I am convinced that many contractors (or so called contractors) like to under estimate the scope of work. They see a nice job that they know they have a real strong shot at getting. So they play it down, because in their mind they want the job. They want the money, and they want to be able to say "we did a patio that used 21 pallets of pavers".

There is no such thing as simply "click and drop".

Like Xtreem said - there is measuring. There is stopping and making sure the joint lines are ALL straight. And there is STRAIGHTENING the joint lines because the probably are NOT straight!

Our biggest paver install was a 6000 sf driveway.

We have done a 3200 SF pool deck.

And we have multiple pool decks ranging from 1600 SF to 2200 SF.

The reason I'm stating this is because I'm trying to get the point across that I know my $h!t


Pool decks are even trickier. The pools are either rectanuglar or rounded (duh!) But......you have to maintain STRAIGHT and SQUARE joints on ALL SIDES of the pool! If the pool is NOT square - you will have MUCH trouble making straight and square joint lines.

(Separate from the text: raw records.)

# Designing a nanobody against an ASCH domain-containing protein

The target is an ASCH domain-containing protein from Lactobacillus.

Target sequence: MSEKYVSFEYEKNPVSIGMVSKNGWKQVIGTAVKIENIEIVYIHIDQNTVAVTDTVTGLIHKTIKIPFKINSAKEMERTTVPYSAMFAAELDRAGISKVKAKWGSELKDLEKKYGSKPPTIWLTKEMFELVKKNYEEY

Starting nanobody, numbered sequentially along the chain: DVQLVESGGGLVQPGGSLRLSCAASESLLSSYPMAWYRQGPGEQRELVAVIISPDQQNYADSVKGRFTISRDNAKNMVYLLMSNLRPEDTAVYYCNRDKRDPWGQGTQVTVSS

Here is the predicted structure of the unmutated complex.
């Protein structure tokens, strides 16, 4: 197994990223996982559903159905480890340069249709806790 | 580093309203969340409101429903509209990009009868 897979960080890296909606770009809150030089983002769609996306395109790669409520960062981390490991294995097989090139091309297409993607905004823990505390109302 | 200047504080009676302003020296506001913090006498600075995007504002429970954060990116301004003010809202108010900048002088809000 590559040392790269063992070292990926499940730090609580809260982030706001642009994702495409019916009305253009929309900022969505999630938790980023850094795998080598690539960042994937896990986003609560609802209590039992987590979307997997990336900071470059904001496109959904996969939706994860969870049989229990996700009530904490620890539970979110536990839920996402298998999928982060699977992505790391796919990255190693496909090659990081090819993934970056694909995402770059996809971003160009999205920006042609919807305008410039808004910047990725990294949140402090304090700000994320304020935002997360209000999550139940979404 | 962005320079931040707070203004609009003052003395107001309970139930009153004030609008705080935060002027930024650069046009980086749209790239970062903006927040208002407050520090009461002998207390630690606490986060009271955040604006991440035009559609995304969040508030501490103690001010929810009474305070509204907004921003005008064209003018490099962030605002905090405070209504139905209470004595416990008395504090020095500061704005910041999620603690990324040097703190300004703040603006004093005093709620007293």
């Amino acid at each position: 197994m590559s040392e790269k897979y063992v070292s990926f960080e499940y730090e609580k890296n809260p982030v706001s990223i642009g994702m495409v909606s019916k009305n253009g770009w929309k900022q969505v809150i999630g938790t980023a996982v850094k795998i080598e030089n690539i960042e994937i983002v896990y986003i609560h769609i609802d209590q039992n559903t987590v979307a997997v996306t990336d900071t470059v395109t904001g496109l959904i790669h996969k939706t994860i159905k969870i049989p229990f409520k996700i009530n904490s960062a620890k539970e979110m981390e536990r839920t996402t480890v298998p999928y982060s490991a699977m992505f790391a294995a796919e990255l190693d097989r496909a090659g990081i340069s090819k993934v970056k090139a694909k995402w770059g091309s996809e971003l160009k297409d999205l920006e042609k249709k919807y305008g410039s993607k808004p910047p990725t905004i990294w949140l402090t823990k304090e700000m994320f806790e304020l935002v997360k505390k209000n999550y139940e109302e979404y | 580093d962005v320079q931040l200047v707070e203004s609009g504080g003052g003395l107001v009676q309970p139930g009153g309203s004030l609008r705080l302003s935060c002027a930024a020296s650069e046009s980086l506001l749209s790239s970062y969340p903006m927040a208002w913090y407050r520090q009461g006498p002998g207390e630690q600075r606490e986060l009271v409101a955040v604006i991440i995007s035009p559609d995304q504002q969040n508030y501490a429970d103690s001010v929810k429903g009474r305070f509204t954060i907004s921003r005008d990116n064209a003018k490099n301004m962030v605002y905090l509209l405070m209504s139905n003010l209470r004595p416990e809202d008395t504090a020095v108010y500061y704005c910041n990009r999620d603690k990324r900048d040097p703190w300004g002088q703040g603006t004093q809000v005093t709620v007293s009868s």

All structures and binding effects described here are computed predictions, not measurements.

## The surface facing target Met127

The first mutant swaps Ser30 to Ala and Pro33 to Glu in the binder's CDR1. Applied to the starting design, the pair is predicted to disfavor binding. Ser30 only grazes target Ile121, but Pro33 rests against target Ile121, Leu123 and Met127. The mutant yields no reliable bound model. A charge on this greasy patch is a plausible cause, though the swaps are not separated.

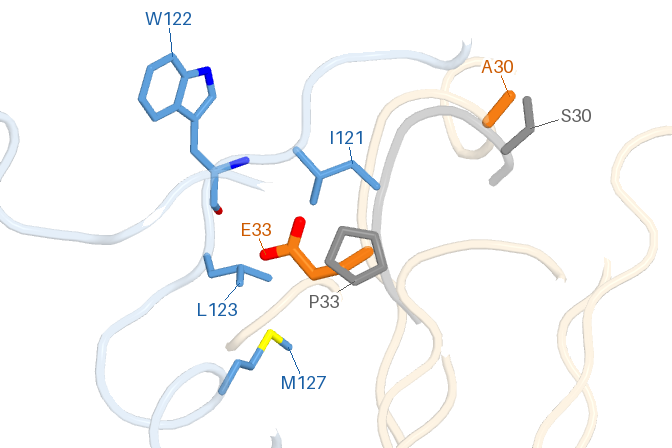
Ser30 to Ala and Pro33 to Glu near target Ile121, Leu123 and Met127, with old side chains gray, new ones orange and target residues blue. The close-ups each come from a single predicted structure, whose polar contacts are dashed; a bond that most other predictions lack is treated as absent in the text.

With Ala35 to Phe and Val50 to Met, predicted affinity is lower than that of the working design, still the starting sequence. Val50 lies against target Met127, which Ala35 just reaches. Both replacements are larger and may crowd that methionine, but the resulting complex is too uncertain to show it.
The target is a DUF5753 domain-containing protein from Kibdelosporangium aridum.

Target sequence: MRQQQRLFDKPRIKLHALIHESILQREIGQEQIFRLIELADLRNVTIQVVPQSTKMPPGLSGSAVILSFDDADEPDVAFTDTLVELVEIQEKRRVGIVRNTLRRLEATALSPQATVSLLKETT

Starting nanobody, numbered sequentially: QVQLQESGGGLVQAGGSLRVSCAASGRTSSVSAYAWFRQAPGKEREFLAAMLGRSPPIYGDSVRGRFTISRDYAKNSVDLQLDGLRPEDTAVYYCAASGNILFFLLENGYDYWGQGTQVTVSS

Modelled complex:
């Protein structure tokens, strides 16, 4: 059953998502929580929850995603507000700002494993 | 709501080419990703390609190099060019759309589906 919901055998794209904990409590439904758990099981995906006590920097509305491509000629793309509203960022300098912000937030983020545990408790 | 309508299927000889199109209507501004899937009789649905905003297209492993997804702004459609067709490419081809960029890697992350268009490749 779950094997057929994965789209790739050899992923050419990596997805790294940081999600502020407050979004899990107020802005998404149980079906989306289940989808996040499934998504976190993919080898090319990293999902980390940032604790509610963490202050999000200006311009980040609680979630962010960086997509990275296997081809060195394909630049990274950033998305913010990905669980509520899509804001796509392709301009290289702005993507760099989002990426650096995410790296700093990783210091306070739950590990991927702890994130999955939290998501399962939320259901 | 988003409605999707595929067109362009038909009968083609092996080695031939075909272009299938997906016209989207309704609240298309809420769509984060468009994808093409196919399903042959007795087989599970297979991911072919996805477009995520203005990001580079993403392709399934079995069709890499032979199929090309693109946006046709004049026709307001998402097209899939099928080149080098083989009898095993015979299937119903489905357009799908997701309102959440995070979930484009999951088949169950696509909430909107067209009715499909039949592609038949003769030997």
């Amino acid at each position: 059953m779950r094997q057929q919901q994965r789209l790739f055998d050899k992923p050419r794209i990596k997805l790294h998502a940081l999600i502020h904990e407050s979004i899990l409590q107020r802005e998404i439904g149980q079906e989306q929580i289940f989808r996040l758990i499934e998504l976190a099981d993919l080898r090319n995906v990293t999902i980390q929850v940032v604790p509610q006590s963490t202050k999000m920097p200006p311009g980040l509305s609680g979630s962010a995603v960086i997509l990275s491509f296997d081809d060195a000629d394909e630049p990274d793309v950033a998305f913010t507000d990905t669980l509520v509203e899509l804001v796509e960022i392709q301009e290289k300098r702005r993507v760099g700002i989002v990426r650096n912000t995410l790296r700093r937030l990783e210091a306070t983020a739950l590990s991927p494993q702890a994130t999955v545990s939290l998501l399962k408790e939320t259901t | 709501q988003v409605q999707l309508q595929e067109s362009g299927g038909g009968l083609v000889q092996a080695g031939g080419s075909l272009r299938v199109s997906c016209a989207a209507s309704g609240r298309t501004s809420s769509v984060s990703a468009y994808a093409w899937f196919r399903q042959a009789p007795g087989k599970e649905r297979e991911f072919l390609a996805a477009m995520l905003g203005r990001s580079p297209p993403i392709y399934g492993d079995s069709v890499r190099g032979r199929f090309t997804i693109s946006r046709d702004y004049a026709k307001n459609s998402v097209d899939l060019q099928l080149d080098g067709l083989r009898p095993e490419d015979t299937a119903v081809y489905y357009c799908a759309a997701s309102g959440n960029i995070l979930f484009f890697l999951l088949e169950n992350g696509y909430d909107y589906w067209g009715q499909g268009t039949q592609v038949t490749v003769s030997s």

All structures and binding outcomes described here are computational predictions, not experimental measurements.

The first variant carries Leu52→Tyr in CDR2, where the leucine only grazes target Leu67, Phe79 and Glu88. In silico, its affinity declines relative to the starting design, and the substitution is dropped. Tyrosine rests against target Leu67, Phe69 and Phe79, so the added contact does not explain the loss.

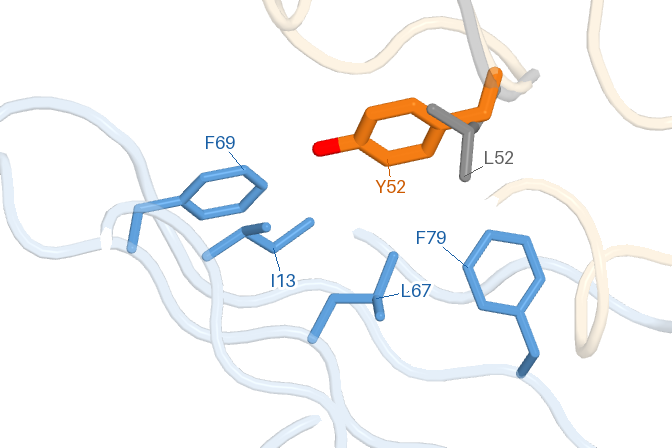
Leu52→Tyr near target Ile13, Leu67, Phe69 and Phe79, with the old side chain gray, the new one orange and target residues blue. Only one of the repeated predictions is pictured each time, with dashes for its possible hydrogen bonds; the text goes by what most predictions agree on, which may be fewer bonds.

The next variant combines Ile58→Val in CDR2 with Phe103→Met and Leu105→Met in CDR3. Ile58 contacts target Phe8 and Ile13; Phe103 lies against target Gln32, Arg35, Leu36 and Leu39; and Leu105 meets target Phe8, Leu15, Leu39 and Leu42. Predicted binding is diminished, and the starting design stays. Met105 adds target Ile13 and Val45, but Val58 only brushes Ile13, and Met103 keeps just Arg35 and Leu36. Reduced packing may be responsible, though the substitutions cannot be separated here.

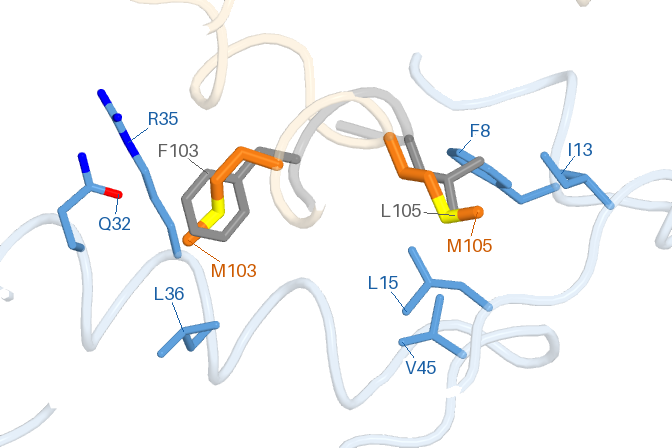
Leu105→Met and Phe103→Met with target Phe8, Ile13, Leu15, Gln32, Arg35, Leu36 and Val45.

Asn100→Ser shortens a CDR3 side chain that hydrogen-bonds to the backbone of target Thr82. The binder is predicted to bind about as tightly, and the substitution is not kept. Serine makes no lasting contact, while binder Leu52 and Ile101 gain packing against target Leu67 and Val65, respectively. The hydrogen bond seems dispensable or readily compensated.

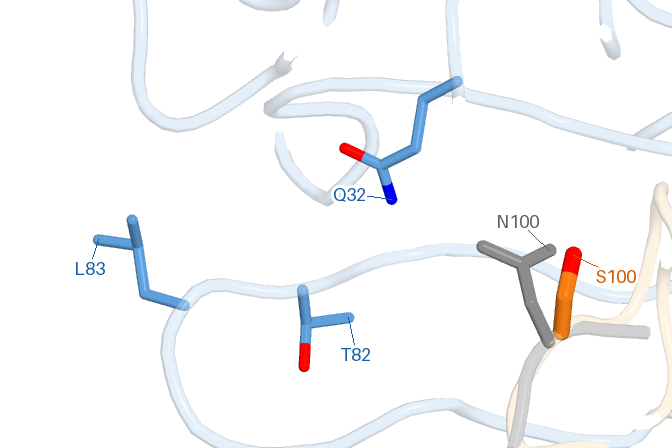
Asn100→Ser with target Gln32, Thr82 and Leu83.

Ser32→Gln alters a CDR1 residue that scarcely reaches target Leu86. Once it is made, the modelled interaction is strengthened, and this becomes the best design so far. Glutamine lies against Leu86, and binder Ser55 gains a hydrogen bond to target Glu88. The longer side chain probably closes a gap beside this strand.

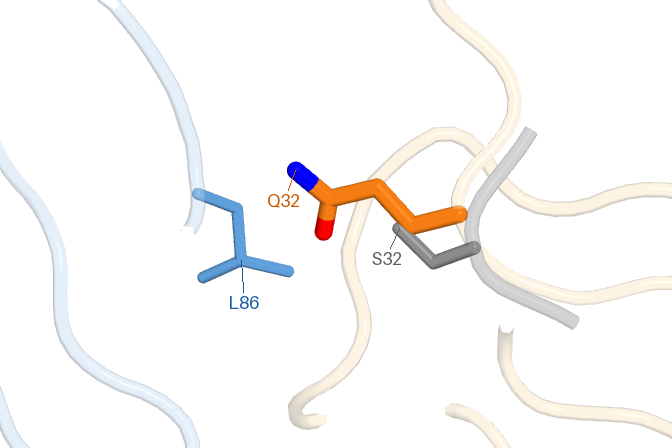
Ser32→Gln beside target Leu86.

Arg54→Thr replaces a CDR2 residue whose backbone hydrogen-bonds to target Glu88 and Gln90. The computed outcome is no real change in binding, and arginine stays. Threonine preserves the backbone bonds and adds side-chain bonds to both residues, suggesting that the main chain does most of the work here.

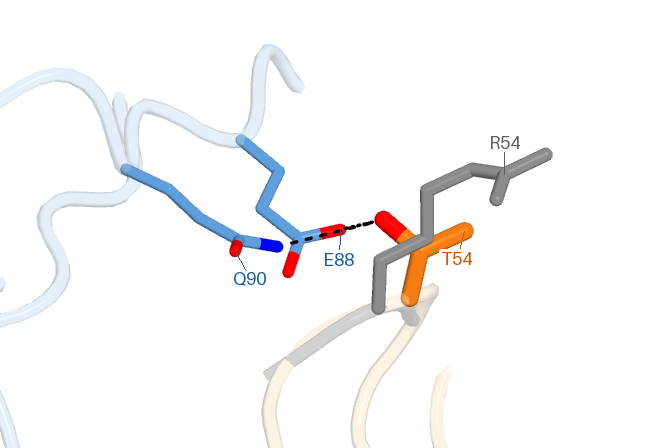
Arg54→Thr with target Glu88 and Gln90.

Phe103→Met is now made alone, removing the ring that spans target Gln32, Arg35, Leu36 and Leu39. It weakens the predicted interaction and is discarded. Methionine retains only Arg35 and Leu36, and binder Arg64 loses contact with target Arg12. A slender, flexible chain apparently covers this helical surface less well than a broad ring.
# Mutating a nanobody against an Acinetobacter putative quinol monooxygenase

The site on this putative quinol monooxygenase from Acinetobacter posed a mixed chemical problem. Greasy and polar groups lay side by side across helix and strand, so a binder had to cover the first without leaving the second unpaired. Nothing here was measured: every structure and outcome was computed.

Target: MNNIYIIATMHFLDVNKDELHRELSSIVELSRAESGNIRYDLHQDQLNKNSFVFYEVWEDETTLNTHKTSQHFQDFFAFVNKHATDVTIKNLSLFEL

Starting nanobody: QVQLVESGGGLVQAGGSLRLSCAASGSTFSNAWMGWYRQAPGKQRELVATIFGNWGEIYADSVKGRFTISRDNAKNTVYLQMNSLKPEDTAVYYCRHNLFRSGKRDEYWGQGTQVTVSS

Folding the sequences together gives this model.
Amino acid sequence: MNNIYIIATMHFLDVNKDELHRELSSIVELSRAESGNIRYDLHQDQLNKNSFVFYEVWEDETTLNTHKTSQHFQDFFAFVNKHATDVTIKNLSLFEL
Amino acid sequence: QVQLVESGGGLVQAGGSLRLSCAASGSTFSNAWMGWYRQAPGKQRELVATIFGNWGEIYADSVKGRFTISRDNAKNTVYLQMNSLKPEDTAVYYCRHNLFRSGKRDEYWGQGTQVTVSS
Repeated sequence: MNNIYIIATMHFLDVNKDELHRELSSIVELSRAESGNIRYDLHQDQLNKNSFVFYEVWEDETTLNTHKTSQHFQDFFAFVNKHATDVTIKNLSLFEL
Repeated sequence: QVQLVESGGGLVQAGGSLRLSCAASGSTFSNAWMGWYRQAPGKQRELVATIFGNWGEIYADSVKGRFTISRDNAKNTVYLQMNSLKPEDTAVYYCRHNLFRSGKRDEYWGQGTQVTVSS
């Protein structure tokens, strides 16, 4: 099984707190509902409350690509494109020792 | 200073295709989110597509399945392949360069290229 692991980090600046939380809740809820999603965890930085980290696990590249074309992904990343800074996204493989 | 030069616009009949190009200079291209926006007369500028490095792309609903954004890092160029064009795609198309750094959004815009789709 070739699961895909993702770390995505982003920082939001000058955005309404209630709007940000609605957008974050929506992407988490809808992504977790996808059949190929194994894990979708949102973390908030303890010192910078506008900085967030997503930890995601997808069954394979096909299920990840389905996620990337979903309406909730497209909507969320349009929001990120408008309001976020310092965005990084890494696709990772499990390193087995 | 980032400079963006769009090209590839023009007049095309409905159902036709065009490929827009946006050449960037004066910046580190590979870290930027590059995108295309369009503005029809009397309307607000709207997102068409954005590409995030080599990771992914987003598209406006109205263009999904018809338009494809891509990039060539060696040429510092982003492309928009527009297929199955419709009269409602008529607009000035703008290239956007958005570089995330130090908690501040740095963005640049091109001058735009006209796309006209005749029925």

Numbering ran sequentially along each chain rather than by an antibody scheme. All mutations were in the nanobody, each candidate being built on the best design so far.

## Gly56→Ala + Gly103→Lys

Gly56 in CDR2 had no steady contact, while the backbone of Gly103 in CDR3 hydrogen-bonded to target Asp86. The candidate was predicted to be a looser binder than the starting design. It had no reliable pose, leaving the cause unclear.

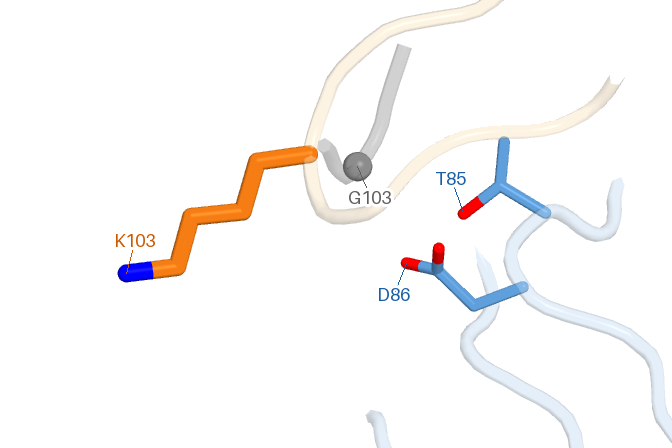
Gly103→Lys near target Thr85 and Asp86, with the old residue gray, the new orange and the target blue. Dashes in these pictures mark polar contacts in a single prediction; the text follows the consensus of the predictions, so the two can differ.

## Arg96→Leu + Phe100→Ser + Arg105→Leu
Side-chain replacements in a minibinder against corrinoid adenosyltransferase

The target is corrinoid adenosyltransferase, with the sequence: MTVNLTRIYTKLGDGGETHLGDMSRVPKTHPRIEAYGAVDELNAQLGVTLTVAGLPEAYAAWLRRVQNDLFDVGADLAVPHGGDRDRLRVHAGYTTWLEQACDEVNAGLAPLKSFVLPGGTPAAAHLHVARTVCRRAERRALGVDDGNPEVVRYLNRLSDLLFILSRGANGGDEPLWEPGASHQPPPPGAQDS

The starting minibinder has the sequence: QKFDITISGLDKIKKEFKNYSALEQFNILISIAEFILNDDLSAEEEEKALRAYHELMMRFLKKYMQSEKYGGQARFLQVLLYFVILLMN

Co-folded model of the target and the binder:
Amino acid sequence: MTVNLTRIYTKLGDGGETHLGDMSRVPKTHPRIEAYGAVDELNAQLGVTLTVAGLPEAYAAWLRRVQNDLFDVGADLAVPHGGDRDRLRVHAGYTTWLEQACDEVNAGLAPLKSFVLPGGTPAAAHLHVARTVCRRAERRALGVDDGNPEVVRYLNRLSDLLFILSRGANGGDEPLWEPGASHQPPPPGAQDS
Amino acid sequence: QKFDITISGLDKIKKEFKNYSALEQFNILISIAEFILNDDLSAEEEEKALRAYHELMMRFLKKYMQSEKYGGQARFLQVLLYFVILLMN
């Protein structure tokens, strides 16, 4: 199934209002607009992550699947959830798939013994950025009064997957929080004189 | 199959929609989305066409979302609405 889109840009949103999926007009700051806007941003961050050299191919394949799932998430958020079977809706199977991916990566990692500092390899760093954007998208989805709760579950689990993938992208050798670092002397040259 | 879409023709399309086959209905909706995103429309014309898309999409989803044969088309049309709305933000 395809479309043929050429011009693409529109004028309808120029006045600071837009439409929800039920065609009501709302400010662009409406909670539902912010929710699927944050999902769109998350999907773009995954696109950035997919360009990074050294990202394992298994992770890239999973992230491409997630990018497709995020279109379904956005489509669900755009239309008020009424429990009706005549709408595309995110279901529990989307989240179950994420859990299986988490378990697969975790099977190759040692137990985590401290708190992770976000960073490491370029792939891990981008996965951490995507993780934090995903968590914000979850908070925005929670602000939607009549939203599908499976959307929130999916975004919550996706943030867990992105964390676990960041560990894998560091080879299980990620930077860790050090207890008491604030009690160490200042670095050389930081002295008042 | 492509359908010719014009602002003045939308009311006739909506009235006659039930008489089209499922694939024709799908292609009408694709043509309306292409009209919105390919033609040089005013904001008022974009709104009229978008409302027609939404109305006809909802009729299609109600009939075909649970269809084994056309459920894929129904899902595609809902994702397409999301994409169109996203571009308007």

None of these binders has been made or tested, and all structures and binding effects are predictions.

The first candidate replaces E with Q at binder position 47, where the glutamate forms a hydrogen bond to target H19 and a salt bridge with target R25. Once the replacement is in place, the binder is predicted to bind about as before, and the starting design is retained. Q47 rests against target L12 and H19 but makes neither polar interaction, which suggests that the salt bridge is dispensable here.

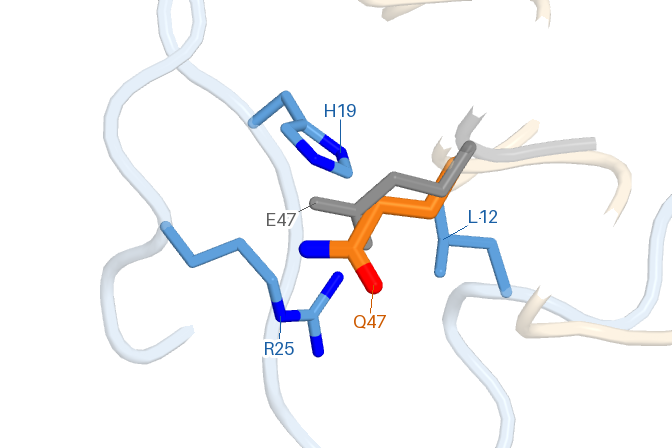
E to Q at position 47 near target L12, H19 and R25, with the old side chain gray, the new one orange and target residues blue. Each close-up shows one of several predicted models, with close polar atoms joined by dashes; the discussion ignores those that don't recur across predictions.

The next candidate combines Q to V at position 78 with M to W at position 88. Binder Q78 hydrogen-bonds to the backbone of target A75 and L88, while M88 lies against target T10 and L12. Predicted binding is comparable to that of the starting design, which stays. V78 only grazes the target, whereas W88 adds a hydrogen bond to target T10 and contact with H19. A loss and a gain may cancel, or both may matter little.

And if the pool IS square - you'll still have trouble making straight and square joint lines. We have one pool deck that I assure you - the lines are perfect. Flawless. It probably took about 2 hours of measuring and measuring and double checking, staring at the ground, and coming up with a plan.

And we have other pool decks where we have had to use creativity to conceal the break in the flow of lines. The pools were rounded, making it nearly impossible to get the pavers to meet up perfect. But if you were to go to these jobs, even the best paver installers would have to really study the pavers to find where we made it work.

Hot summer temps are production killers. You're in blazing sun, on sand, with heat radiating off the sand and the pavers that are being put in place. Everyone is grumpy and doesnt want to be there. Making a lot of stops to drink water and to rest. Pricing summer jobs need to reflect the summer temps.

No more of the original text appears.